TASK DATA below:
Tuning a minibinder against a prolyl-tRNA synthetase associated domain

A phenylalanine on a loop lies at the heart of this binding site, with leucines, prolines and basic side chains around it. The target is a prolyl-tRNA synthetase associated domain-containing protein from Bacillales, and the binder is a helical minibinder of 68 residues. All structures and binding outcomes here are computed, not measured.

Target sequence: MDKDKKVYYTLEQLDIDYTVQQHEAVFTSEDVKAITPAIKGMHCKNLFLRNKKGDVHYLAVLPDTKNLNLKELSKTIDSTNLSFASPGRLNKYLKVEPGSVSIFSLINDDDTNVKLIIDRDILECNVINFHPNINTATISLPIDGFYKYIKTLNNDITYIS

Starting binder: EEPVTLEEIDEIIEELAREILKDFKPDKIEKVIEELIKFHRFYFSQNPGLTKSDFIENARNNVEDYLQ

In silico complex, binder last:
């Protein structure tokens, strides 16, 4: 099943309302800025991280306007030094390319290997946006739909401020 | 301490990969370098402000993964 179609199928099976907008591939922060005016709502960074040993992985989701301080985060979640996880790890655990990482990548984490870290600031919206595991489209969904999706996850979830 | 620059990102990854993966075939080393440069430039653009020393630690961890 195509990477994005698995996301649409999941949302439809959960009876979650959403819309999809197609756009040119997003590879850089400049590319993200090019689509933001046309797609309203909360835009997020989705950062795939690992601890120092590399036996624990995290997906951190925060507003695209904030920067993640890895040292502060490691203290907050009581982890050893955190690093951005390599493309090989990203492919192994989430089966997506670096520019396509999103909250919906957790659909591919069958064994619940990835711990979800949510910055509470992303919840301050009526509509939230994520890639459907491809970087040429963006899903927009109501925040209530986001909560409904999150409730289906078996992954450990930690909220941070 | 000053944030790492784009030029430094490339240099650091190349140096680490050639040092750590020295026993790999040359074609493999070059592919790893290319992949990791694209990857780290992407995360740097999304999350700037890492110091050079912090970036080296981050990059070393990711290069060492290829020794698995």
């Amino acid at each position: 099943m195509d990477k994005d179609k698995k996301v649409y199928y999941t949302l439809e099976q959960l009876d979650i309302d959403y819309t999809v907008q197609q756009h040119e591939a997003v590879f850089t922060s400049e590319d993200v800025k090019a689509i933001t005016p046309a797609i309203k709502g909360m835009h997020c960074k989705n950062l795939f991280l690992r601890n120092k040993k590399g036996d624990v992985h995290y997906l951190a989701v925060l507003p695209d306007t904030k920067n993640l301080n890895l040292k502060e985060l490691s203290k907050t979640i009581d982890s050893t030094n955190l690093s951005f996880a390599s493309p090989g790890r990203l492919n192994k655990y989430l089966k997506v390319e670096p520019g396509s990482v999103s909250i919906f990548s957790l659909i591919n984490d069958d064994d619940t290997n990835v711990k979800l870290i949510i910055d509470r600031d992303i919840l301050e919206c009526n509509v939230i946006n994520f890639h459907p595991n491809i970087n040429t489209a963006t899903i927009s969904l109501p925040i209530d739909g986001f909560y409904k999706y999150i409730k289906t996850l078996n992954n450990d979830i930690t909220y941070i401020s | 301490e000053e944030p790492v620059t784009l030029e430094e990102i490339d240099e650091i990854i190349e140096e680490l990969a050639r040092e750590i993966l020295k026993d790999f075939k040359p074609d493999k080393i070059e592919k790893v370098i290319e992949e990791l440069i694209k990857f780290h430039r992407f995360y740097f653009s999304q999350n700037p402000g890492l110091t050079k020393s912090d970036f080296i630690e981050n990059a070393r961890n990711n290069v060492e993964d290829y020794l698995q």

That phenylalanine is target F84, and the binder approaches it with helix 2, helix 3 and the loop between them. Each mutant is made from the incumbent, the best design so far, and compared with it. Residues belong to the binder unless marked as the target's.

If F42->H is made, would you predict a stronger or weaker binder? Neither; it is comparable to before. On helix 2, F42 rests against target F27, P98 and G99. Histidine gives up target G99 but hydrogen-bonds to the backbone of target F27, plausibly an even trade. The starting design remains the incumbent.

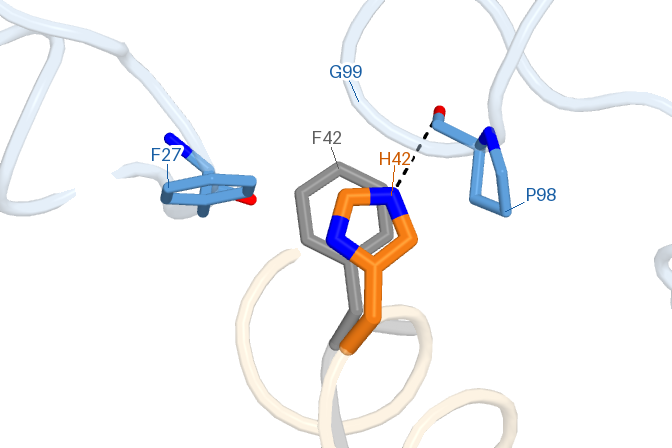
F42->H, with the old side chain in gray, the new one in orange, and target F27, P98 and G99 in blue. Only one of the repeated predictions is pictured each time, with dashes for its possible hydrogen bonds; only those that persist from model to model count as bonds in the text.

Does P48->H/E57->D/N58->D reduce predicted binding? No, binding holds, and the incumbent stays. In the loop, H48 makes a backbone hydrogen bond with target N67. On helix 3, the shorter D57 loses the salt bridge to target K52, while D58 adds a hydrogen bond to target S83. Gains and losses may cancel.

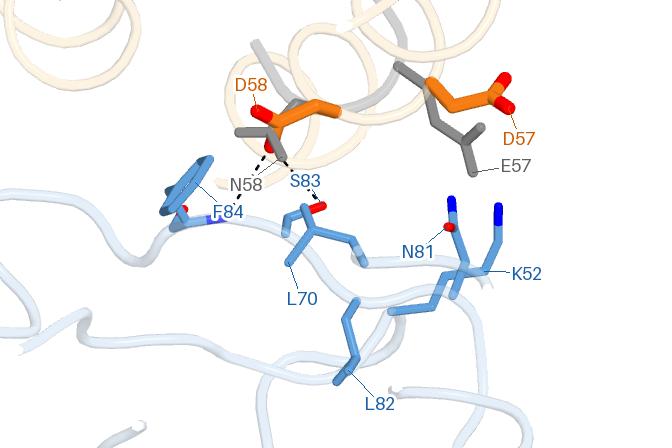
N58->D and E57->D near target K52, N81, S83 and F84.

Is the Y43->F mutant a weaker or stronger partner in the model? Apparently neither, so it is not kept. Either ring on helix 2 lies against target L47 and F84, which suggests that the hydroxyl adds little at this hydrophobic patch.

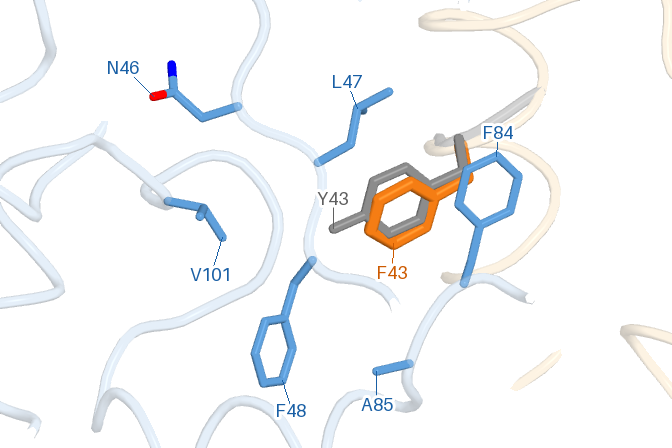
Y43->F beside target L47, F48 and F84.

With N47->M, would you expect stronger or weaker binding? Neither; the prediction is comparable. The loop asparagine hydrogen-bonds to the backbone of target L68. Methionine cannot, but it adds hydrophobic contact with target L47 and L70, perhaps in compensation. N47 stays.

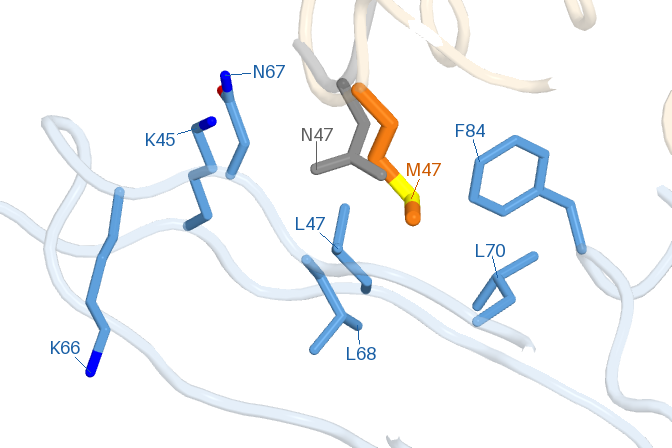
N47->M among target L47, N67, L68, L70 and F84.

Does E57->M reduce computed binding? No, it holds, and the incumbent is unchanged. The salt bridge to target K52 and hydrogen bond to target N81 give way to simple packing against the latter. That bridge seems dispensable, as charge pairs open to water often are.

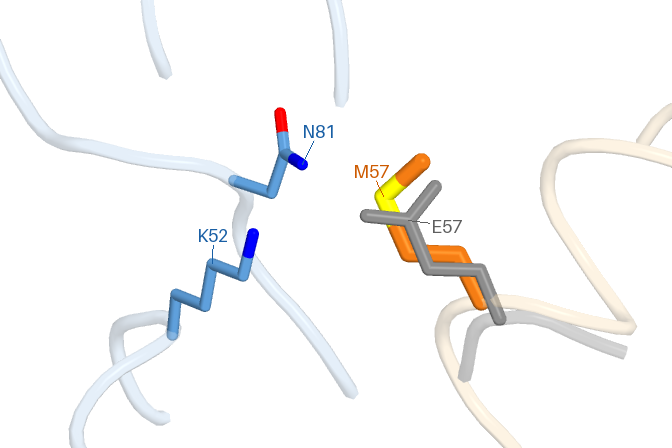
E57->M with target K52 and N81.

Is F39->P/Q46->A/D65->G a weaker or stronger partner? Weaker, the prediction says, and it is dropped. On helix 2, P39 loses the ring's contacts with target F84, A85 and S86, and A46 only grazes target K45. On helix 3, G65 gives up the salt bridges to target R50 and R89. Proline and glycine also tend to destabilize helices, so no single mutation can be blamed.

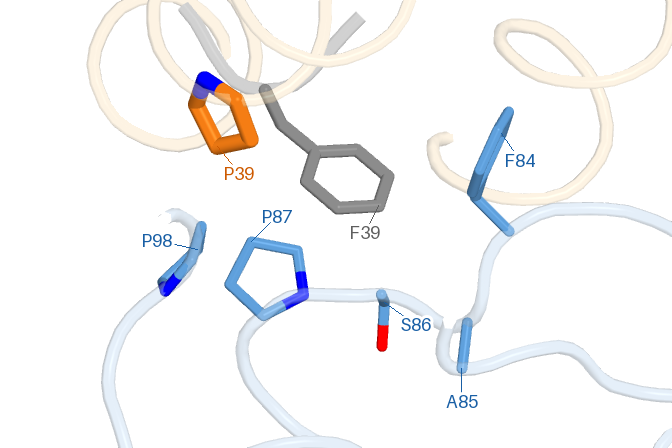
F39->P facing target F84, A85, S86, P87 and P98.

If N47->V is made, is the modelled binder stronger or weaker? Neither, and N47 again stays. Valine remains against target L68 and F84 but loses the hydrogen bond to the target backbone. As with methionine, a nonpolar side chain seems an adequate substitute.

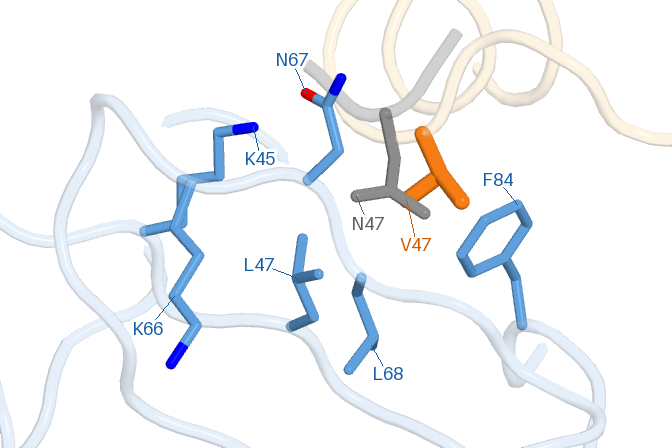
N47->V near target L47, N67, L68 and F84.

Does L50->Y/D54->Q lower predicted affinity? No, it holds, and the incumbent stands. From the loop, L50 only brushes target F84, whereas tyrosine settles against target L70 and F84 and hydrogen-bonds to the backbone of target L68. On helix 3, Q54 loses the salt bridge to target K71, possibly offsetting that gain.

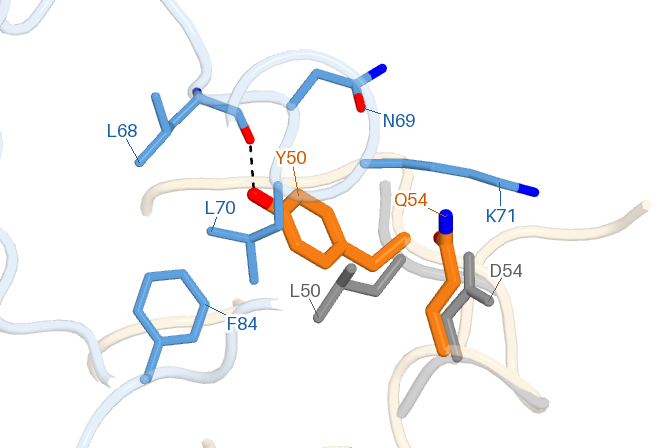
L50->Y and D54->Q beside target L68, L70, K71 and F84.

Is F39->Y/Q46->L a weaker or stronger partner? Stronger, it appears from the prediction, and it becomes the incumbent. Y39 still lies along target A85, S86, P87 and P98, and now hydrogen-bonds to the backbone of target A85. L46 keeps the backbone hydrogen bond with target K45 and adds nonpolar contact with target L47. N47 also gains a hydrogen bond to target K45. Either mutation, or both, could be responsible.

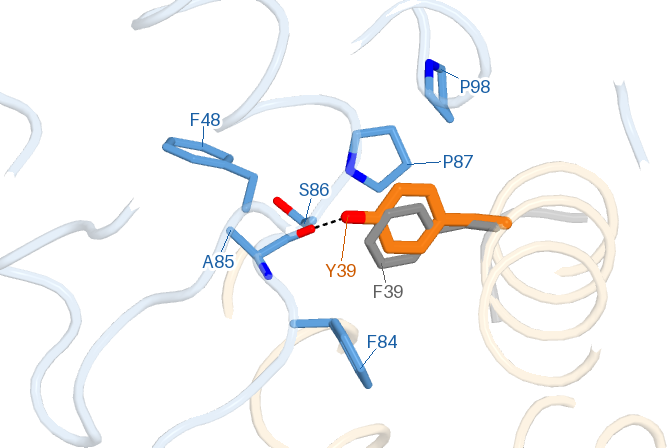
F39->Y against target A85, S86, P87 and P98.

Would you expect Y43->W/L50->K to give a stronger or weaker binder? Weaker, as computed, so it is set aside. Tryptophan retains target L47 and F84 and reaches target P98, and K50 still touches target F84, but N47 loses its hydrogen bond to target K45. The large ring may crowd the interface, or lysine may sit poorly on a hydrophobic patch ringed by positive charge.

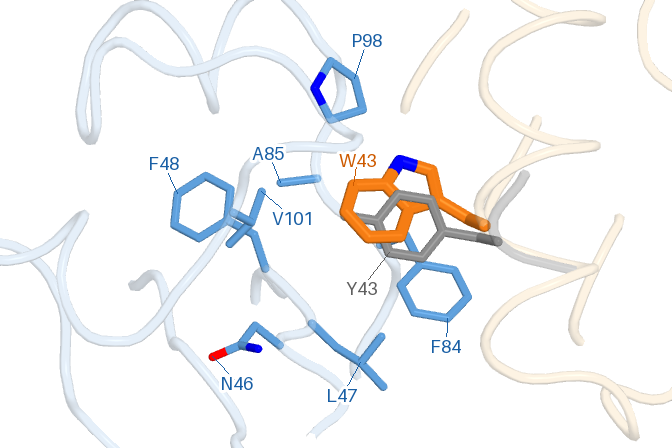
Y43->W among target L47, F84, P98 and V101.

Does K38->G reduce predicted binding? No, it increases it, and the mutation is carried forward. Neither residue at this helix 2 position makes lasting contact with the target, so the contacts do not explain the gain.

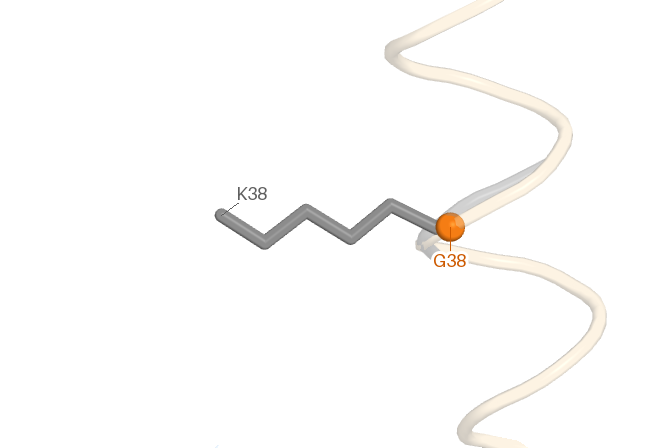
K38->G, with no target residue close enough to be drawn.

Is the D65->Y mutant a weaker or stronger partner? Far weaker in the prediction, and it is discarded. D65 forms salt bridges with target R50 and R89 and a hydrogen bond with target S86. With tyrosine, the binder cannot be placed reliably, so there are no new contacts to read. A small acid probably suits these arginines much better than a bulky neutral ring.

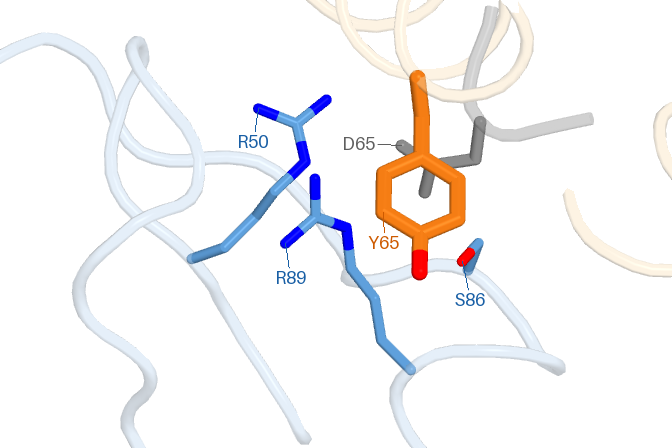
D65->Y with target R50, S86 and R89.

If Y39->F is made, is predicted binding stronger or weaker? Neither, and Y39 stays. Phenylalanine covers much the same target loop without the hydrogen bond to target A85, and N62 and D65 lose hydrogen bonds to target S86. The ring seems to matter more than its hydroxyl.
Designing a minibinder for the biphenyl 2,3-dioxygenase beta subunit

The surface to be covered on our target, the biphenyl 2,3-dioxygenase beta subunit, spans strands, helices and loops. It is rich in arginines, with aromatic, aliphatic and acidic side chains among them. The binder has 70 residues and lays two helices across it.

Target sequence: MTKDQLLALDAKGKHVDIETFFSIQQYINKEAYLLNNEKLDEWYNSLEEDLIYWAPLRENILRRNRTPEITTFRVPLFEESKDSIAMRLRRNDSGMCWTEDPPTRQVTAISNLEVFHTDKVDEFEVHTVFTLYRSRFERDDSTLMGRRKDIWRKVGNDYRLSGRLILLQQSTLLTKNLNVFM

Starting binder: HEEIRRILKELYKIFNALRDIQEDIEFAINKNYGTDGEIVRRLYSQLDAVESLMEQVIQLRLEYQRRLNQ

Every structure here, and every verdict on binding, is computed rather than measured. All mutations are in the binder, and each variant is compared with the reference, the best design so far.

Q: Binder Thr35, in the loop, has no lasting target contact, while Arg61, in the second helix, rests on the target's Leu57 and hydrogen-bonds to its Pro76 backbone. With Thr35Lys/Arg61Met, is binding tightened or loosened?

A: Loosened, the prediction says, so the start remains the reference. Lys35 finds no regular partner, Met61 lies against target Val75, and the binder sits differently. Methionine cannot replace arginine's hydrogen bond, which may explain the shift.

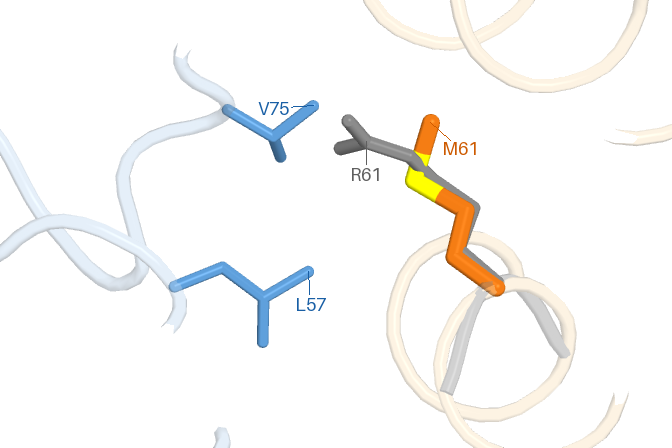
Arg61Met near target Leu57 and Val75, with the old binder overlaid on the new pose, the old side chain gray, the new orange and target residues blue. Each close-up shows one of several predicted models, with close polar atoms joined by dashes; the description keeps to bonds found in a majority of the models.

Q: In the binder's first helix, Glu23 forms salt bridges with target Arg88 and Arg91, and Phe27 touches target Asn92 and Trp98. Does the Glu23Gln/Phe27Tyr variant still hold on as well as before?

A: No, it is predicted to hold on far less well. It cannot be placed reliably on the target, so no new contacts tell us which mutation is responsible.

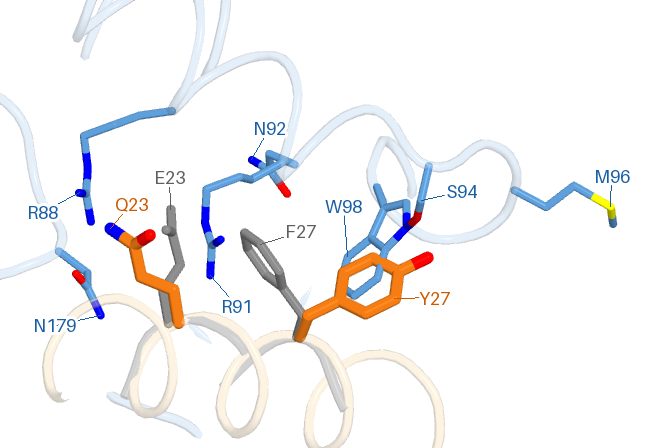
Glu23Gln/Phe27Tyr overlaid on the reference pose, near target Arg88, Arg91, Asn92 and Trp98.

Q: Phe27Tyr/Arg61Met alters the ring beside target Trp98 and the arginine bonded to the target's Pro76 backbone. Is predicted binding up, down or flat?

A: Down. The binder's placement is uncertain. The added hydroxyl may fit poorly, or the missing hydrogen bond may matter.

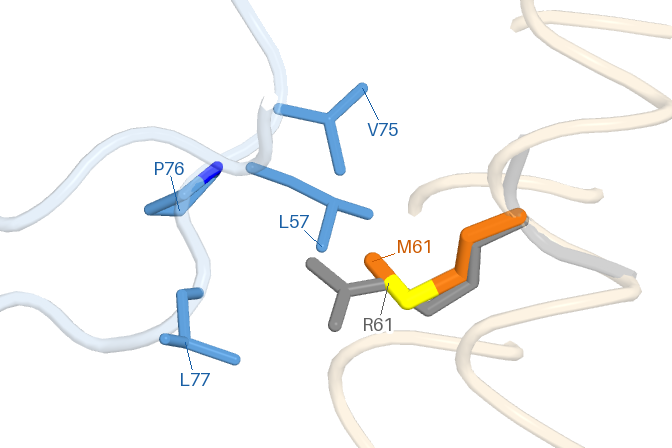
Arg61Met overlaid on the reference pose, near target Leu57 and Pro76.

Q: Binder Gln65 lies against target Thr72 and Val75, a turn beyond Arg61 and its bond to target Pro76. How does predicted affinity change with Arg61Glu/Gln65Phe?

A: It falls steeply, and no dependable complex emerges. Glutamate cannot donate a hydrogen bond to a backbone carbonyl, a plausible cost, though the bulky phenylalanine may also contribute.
End of TASK DATA.
PROBLEM TO SOLVE:
Each line that includes the string "this" should be copied from the data.

SOLUTION BELOW:
A phenylalanine on a loop lies at the heart of this binding site, with leucines, prolines and basic side chains around it. The target is a prolyl-tRNA synthetase associated domain-containing protein from Bacillales, and the binder is a helical minibinder of 68 residues. All structures and binding outcomes here are computed, not measured.
Is the Y43->F mutant a weaker or stronger partner in the model? Apparently neither, so it is not kept. Either ring on helix 2 lies against target L47 and F84, which suggests that the hydroxyl adds little at this hydrophobic patch.
Does K38->G reduce predicted binding? No, it increases it, and the mutation is carried forward. Neither residue at this helix 2 position makes lasting contact with the target, so the contacts do not explain the gain.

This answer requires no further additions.